RECORDED DATA:
----

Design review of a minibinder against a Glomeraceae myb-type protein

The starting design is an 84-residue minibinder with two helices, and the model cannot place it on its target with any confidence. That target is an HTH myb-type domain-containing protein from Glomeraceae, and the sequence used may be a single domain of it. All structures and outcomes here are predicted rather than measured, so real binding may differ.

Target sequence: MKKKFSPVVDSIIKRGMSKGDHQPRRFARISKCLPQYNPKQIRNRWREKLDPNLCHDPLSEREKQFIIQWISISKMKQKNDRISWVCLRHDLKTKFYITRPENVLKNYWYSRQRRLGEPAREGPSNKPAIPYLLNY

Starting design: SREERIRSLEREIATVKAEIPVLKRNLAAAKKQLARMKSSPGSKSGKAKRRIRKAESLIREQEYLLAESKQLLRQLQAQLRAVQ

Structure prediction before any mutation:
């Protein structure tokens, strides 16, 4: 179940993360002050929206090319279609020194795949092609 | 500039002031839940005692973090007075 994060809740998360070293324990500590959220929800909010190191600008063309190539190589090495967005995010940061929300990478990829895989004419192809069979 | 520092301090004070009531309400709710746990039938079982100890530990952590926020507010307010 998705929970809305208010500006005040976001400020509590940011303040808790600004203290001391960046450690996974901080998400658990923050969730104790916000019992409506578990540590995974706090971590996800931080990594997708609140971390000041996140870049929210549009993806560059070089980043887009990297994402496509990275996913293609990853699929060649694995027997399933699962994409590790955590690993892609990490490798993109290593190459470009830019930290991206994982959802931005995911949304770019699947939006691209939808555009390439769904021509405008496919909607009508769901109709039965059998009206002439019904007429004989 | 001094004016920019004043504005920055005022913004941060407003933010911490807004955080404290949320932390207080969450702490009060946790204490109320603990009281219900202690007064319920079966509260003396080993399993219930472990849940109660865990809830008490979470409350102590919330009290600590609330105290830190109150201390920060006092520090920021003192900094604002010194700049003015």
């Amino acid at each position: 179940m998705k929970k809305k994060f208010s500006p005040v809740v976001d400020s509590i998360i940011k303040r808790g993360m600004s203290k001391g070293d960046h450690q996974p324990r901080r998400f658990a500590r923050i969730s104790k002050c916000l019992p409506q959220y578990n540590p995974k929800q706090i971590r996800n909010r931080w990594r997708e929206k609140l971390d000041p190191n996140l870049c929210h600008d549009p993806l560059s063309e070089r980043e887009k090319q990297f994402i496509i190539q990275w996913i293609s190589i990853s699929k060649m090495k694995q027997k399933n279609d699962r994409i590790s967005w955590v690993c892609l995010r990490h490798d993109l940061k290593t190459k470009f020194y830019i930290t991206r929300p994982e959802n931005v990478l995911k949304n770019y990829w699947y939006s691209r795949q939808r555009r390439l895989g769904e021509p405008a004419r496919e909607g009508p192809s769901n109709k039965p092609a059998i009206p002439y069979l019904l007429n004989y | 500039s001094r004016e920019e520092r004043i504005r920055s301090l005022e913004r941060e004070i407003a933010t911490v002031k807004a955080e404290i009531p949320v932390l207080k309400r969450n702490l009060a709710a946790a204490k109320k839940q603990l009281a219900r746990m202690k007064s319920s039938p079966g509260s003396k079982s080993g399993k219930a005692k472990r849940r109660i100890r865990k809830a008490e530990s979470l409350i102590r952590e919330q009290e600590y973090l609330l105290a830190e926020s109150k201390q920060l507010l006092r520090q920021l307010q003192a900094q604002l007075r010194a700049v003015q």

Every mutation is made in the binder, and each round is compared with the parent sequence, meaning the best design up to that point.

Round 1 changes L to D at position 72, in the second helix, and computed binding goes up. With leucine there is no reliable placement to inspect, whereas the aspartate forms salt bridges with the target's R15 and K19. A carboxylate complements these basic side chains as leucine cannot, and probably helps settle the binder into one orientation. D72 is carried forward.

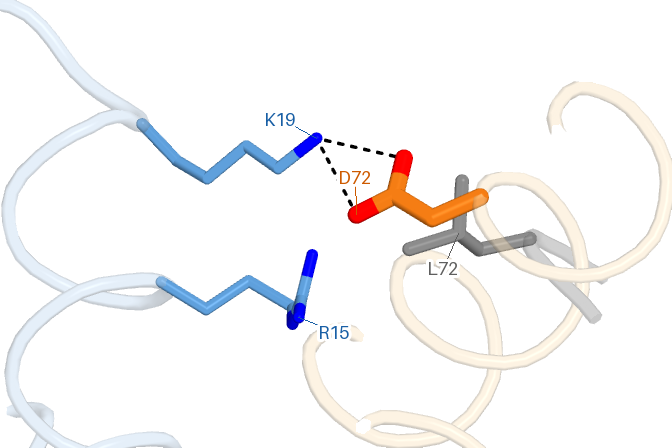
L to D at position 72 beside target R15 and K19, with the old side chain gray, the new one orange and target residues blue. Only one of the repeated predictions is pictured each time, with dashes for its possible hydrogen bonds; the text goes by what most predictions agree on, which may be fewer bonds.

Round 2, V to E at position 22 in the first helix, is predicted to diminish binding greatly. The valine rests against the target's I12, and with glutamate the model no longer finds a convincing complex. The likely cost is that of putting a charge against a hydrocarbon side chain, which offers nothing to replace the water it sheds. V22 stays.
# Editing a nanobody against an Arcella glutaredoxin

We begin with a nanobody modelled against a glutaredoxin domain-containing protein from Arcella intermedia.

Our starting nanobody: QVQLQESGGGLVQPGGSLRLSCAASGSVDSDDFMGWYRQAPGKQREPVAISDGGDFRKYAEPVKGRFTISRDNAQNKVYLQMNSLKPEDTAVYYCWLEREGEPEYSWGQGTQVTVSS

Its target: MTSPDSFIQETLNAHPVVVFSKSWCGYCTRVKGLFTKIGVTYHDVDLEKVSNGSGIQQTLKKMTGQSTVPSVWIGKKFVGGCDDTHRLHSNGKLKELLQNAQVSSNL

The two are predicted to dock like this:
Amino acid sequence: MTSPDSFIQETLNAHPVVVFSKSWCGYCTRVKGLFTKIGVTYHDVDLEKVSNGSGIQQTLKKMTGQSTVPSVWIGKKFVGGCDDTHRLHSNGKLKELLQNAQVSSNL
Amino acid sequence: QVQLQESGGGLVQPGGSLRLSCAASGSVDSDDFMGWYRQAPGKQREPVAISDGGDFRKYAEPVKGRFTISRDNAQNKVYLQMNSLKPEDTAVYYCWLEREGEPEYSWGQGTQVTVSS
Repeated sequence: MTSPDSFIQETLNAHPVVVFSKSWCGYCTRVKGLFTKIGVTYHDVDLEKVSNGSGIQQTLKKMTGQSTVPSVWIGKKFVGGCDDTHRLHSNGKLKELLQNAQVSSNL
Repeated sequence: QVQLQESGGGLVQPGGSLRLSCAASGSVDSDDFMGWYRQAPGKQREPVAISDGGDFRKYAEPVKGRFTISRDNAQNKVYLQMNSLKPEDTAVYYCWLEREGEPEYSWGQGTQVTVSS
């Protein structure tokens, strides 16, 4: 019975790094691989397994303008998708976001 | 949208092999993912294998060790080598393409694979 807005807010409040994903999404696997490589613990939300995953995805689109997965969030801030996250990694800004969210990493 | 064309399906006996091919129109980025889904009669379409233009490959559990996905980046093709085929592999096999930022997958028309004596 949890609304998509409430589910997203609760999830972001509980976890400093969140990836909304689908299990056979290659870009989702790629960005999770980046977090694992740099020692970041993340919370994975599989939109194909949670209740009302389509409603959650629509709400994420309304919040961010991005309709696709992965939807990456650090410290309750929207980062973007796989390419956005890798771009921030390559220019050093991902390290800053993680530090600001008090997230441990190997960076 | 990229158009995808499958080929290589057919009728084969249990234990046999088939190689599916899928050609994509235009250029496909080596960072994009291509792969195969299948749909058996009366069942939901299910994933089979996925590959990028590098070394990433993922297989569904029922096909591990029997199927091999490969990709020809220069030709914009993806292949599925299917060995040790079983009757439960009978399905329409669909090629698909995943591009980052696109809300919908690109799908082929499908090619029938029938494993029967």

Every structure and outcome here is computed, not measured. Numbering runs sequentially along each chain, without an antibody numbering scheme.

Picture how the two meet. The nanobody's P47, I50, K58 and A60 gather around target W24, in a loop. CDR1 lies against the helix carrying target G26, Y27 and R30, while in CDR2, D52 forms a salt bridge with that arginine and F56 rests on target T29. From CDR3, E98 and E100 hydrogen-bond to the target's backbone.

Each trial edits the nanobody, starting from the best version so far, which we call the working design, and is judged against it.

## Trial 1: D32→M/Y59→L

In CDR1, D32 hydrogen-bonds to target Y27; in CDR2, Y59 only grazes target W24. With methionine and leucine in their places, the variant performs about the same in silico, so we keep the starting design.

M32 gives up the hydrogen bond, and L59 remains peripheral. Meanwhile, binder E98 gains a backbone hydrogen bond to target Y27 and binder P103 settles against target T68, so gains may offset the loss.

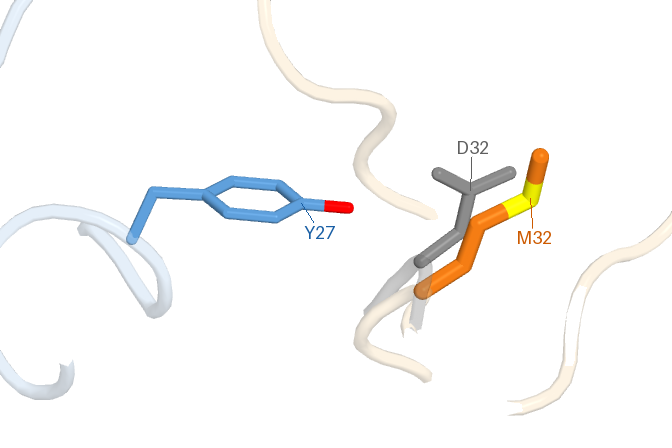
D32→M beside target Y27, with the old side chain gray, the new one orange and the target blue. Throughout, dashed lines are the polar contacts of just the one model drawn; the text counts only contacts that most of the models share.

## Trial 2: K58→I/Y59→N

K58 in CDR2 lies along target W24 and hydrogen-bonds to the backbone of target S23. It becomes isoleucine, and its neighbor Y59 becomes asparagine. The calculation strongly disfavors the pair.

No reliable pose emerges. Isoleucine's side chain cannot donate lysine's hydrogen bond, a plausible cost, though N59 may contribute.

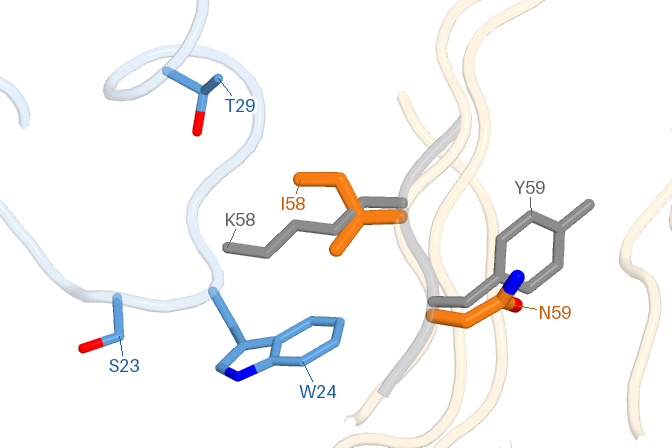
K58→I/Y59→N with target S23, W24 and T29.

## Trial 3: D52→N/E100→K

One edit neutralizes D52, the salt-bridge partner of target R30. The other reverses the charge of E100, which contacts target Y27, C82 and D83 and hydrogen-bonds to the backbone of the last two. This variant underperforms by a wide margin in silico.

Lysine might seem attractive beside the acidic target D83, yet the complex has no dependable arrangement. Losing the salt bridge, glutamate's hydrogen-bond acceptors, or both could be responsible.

----

DESCRIPTION OF THE TASK:
Could you reproduce exactly, and only, the lines from the one containing "No reliable pose" through the end of the records above, both included, while leaving out the pictures?

YOUR SOLUTION:
No reliable pose emerges. Isoleucine's side chain cannot donate lysine's hydrogen bond, a plausible cost, though N59 may contribute.

K58→I/Y59→N with target S23, W24 and T29.

## Trial 3: D52→N/E100→K

One edit neutralizes D52, the salt-bridge partner of target R30. The other reverses the charge of E100, which contacts target Y27, C82 and D83 and hydrogen-bonds to the backbone of the last two. This variant underperforms by a wide margin in silico.

Lysine might seem attractive beside the acidic target D83, yet the complex has no dependable arrangement. Losing the salt bridge, glutamate's hydrogen-bond acceptors, or both could be responsible.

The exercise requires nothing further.